===== DATA SECTION

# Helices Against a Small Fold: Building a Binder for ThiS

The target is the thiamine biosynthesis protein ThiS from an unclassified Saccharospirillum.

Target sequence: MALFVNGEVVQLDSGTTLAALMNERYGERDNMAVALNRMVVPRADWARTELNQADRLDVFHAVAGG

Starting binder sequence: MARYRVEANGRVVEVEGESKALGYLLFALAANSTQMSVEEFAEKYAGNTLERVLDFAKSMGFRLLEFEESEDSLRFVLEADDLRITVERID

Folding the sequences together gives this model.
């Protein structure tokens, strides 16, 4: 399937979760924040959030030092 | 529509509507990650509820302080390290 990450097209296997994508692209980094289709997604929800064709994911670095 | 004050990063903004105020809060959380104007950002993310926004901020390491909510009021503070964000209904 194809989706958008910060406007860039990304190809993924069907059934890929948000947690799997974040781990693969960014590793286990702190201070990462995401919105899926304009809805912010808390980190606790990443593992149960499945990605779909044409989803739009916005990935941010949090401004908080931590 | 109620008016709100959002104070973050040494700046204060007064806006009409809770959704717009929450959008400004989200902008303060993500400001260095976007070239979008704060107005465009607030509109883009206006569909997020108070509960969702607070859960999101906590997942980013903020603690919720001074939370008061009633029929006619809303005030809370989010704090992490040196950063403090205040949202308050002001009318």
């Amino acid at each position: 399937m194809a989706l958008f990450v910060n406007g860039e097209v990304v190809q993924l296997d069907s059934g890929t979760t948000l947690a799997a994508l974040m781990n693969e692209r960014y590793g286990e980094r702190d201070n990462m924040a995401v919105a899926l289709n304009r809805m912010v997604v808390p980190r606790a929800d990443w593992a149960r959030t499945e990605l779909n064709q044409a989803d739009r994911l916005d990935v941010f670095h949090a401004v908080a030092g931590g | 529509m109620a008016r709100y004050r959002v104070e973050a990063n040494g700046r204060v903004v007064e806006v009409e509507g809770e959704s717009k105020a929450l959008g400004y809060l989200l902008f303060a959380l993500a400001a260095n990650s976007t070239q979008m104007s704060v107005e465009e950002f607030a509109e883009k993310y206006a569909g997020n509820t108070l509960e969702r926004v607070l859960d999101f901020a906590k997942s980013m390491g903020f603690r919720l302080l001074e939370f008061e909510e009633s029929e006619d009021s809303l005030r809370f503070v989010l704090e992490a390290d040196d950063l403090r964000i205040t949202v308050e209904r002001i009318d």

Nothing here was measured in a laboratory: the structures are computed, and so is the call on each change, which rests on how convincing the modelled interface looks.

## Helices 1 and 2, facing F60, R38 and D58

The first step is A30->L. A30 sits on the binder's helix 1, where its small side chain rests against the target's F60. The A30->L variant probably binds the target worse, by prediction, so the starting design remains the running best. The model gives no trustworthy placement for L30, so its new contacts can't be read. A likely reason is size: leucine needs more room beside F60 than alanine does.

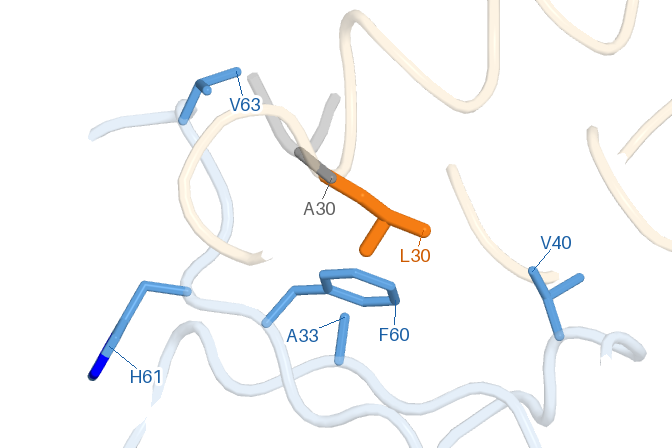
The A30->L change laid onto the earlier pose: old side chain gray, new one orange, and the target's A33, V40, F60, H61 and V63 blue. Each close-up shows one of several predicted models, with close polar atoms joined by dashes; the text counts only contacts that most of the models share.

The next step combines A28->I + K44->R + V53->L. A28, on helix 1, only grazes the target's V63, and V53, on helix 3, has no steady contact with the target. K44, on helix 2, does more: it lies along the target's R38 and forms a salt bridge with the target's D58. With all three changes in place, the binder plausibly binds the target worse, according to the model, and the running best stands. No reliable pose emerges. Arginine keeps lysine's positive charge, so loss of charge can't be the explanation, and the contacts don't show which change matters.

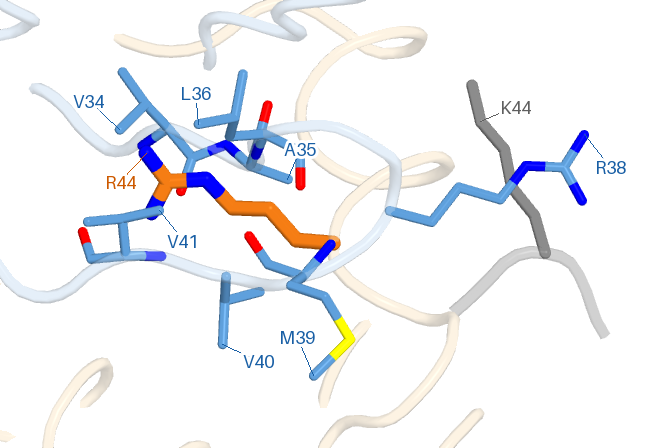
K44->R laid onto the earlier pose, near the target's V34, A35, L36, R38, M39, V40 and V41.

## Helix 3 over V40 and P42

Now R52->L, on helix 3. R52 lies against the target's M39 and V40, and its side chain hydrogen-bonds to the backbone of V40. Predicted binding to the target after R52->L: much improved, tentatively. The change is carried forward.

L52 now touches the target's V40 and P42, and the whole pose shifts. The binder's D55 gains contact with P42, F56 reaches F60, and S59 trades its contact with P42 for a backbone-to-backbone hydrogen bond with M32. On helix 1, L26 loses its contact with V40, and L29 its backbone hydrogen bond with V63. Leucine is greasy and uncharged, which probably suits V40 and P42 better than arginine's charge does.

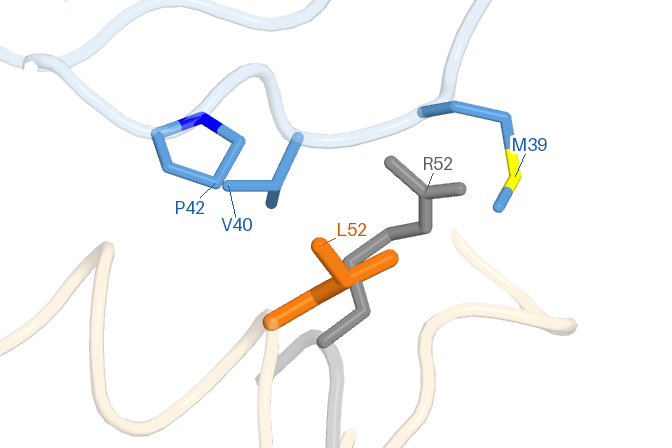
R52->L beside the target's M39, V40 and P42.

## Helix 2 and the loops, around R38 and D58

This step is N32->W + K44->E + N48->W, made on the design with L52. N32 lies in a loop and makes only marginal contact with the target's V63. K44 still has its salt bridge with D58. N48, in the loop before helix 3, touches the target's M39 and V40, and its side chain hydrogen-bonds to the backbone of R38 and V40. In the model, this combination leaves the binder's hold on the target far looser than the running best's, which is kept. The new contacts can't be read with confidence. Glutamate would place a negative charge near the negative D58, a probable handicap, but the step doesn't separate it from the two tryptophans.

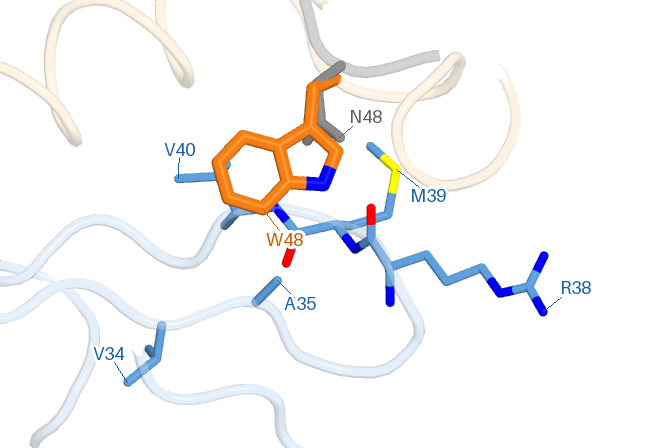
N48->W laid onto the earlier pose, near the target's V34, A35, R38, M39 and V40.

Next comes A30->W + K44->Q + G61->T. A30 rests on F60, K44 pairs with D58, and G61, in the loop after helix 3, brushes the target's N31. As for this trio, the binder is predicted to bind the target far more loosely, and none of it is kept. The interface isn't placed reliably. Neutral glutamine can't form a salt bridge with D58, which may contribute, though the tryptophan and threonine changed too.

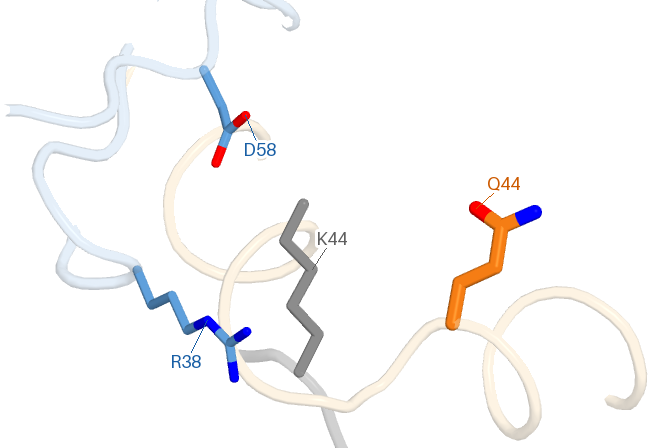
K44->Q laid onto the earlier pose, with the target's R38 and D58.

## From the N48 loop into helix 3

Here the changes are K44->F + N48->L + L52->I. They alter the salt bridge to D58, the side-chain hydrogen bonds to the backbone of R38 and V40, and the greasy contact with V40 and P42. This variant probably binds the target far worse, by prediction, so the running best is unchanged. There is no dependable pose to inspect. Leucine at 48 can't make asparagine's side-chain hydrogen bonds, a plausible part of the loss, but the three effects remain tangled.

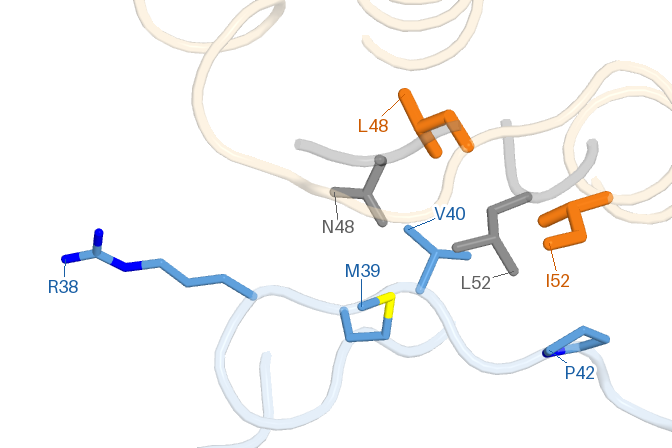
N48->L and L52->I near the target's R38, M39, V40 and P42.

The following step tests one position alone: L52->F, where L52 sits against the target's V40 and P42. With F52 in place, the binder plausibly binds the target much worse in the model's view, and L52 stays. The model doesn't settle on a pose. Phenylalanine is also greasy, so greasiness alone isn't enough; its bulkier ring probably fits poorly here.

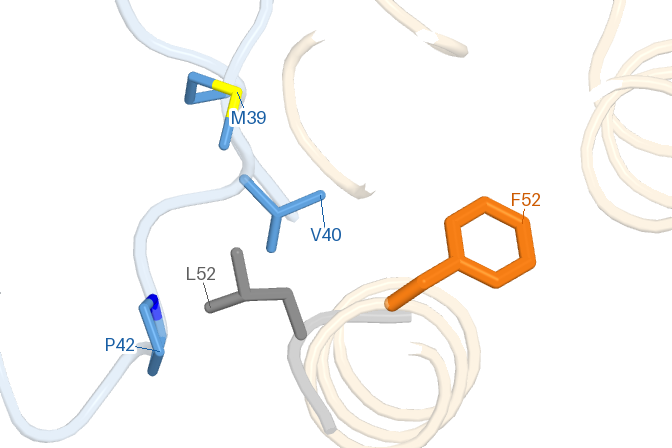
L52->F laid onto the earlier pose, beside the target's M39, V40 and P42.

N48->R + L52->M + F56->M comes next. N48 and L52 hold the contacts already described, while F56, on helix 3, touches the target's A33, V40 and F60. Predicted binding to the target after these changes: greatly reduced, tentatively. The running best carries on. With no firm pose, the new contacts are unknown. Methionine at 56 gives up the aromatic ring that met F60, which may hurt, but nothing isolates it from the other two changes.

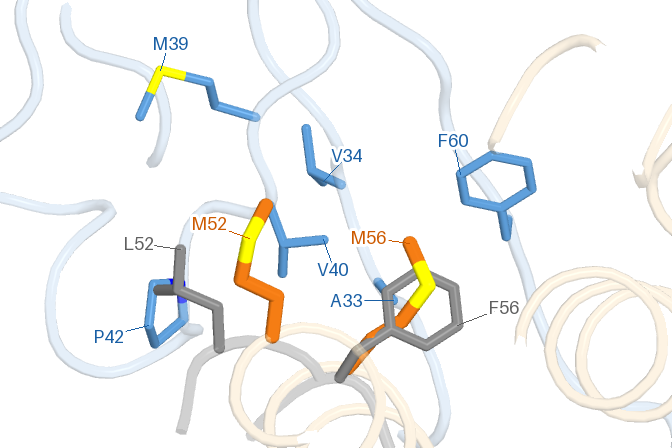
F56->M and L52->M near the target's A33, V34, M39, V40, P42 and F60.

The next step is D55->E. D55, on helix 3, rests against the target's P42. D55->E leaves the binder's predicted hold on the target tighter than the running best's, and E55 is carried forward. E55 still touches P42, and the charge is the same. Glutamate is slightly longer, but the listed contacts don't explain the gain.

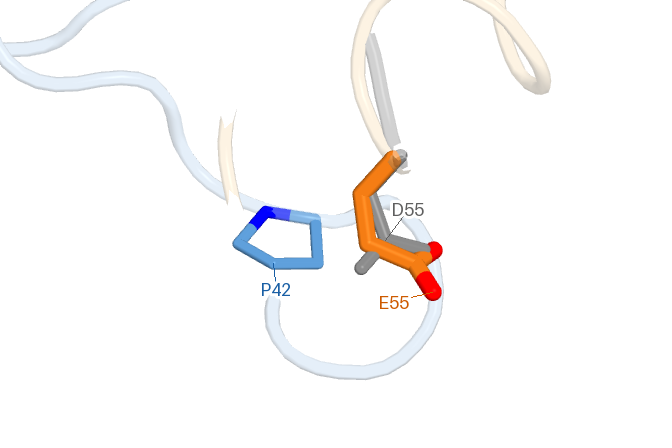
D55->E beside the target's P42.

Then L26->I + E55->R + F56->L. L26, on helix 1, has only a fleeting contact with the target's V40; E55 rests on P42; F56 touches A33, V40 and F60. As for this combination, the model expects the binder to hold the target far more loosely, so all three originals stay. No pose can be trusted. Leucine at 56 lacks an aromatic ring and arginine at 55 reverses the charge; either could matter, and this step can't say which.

==========

→ WHAT IS NEEDED: When copying from the data above, print only the lines from the line containing "Next comes A30->W" to the line containing "N48->R + L52->M", exactly, and leave the pictures out.

→ WRITTEN RESPONSE:
Next comes A30->W + K44->Q + G61->T. A30 rests on F60, K44 pairs with D58, and G61, in the loop after helix 3, brushes the target's N31. As for this trio, the binder is predicted to bind the target far more loosely, and none of it is kept. The interface isn't placed reliably. Neutral glutamine can't form a salt bridge with D58, which may contribute, though the tryptophan and threonine changed too.

K44->Q laid onto the earlier pose, with the target's R38 and D58.

## From the N48 loop into helix 3

Here the changes are K44->F + N48->L + L52->I. They alter the salt bridge to D58, the side-chain hydrogen bonds to the backbone of R38 and V40, and the greasy contact with V40 and P42. This variant probably binds the target far worse, by prediction, so the running best is unchanged. There is no dependable pose to inspect. Leucine at 48 can't make asparagine's side-chain hydrogen bonds, a plausible part of the loss, but the three effects remain tangled.

N48->L and L52->I near the target's R38, M39, V40 and P42.

The following step tests one position alone: L52->F, where L52 sits against the target's V40 and P42. With F52 in place, the binder plausibly binds the target much worse in the model's view, and L52 stays. The model doesn't settle on a pose. Phenylalanine is also greasy, so greasiness alone isn't enough; its bulkier ring probably fits poorly here.

L52->F laid onto the earlier pose, beside the target's M39, V40 and P42.

N48->R + L52->M + F56->M comes next. N48 and L52 hold the contacts already described, while F56, on helix 3, touches the target's A33, V40 and F60. Predicted binding to the target after these changes: greatly reduced, tentatively. The running best carries on. With no firm pose, the new contacts are unknown. Methionine at 56 gives up the aromatic ring that met F60, which may hurt, but nothing isolates it from the other two changes.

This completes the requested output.